TASK REQUIREMENTS: Will you restate verbatim the lines running from the line with "## Candidate 9" to the end of the data, leaving out everything else?

SOURCE MATERIAL:
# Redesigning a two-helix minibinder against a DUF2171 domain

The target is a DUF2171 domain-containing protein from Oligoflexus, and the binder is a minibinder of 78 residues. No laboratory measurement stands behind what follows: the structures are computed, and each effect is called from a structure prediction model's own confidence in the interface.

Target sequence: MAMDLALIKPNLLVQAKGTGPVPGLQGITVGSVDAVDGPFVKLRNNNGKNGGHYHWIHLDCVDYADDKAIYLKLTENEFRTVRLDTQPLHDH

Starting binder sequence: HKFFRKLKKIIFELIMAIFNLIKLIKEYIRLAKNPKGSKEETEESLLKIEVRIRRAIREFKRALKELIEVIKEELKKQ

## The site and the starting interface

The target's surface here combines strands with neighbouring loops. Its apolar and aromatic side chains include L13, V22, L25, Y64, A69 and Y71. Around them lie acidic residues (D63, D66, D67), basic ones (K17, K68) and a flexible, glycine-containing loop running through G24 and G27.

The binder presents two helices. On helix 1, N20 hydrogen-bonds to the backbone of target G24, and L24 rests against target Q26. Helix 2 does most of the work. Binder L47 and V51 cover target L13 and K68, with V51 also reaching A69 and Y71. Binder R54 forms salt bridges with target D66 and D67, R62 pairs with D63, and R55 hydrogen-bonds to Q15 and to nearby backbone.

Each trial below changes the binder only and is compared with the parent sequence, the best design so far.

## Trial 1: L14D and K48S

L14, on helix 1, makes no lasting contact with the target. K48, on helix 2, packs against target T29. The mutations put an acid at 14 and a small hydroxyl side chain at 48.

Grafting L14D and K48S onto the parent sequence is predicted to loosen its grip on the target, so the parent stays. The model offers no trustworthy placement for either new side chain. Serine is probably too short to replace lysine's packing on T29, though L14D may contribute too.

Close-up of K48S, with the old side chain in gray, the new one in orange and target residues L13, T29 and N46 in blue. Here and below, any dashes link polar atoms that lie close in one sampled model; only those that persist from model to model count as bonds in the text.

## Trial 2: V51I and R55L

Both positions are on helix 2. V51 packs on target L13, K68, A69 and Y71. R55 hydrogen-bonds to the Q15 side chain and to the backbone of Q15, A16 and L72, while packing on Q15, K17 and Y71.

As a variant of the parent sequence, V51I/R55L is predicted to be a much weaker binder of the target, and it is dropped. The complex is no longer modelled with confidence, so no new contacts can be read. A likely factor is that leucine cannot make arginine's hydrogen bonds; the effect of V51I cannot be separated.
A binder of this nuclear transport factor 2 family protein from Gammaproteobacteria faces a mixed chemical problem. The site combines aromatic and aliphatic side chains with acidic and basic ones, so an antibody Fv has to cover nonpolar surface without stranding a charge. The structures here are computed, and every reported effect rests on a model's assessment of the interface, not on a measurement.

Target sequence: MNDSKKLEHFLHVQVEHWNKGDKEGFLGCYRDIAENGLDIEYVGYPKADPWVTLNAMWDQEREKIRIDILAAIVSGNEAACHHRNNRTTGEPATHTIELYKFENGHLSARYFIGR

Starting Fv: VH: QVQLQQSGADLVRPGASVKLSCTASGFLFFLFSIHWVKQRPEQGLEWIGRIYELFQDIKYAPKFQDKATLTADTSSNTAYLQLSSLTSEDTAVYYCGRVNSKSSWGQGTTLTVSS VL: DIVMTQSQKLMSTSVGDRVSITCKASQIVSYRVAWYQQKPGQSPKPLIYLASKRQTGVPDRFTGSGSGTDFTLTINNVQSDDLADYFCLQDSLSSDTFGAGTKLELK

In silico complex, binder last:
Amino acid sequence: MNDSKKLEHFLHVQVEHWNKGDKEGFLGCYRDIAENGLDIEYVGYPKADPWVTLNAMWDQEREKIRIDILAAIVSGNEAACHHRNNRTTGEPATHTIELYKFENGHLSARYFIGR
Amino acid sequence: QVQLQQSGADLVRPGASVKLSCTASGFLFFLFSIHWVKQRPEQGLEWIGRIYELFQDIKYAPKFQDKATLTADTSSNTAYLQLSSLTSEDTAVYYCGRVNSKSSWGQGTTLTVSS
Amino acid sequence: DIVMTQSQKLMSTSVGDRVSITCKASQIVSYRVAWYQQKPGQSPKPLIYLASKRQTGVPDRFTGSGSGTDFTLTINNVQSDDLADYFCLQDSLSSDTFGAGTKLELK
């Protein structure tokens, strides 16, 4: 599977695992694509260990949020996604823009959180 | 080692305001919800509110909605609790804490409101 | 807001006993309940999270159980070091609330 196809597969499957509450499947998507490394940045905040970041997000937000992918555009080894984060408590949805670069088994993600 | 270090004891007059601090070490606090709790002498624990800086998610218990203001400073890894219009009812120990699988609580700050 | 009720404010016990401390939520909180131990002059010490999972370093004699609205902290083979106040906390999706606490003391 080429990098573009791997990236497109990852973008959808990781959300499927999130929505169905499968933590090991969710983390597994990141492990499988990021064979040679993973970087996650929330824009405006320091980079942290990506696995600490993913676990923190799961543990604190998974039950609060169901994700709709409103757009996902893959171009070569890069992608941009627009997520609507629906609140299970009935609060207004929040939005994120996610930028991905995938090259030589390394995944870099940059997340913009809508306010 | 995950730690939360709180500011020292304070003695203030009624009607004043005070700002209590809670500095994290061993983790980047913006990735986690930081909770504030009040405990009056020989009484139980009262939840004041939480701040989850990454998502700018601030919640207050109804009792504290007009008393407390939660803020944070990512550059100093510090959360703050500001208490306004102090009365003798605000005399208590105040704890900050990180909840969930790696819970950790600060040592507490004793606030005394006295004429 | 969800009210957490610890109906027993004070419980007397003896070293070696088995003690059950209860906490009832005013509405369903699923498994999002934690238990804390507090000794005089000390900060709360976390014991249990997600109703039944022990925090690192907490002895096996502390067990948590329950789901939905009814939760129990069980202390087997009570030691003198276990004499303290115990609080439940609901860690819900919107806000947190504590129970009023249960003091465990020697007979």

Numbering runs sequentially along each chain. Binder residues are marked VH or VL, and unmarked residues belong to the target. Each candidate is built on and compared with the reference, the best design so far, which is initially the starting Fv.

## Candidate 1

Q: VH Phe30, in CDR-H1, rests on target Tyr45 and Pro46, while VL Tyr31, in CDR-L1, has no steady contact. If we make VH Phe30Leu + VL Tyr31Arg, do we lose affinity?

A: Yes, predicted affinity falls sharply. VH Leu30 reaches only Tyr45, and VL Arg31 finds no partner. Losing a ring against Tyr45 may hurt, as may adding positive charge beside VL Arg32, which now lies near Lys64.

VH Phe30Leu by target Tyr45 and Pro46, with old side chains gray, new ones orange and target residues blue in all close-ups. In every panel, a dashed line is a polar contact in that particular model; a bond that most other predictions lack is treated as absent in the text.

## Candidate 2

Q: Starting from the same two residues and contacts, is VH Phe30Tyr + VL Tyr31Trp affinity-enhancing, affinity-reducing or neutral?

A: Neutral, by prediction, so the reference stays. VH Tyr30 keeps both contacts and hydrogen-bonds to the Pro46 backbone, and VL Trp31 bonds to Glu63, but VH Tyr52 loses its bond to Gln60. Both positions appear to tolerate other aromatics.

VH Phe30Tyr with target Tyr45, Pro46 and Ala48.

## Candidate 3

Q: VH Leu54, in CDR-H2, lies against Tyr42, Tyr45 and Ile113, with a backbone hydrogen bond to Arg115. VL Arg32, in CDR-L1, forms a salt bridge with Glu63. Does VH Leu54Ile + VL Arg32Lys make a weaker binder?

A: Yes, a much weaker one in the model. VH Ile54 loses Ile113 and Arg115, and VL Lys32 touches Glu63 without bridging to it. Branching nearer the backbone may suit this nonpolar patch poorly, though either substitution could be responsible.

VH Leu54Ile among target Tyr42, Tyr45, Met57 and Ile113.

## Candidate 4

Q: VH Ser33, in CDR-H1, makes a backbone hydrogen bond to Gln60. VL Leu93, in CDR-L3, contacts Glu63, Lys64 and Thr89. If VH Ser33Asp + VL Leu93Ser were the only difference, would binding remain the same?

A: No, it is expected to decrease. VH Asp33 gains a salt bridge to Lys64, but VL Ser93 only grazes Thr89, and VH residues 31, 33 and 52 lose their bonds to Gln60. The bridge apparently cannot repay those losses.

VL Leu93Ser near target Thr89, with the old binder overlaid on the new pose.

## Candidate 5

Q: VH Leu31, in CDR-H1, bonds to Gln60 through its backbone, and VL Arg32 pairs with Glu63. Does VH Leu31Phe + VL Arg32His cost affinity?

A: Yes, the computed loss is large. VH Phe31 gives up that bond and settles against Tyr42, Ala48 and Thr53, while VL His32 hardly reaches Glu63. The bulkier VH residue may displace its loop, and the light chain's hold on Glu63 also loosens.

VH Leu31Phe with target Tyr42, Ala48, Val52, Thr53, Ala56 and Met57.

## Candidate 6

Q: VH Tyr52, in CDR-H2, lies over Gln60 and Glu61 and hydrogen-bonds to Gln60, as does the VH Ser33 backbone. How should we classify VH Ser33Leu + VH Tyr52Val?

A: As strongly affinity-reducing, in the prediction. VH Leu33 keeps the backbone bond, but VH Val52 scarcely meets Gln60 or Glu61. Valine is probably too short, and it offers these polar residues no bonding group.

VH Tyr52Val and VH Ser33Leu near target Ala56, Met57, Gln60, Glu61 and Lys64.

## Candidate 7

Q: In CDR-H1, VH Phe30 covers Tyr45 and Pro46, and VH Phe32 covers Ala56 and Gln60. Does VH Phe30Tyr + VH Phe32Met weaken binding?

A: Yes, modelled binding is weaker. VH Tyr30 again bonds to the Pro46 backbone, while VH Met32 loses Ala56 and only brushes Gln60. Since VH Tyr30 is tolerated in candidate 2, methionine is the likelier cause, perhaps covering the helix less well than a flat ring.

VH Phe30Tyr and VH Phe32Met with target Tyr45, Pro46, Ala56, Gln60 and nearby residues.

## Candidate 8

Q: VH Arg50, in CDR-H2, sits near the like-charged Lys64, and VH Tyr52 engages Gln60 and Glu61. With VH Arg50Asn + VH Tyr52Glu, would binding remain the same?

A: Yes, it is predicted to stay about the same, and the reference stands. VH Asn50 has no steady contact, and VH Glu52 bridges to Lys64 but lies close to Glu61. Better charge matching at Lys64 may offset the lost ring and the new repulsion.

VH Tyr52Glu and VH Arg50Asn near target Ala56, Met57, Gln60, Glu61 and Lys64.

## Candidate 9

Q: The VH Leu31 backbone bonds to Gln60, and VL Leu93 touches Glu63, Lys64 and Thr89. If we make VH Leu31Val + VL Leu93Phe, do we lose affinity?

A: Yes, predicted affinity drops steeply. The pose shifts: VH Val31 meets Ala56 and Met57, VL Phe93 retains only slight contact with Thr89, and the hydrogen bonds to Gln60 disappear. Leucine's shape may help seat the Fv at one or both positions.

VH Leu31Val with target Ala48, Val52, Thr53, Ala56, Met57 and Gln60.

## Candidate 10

SOLUTION TO THE PROBLEM:
## Candidate 9

Q: The VH Leu31 backbone bonds to Gln60, and VL Leu93 touches Glu63, Lys64 and Thr89. If we make VH Leu31Val + VL Leu93Phe, do we lose affinity?

A: Yes, predicted affinity drops steeply. The pose shifts: VH Val31 meets Ala56 and Met57, VL Phe93 retains only slight contact with Thr89, and the hydrogen bonds to Gln60 disappear. Leucine's shape may help seat the Fv at one or both positions.

VH Leu31Val with target Ala48, Val52, Thr53, Ala56, Met57 and Gln60.

## Candidate 10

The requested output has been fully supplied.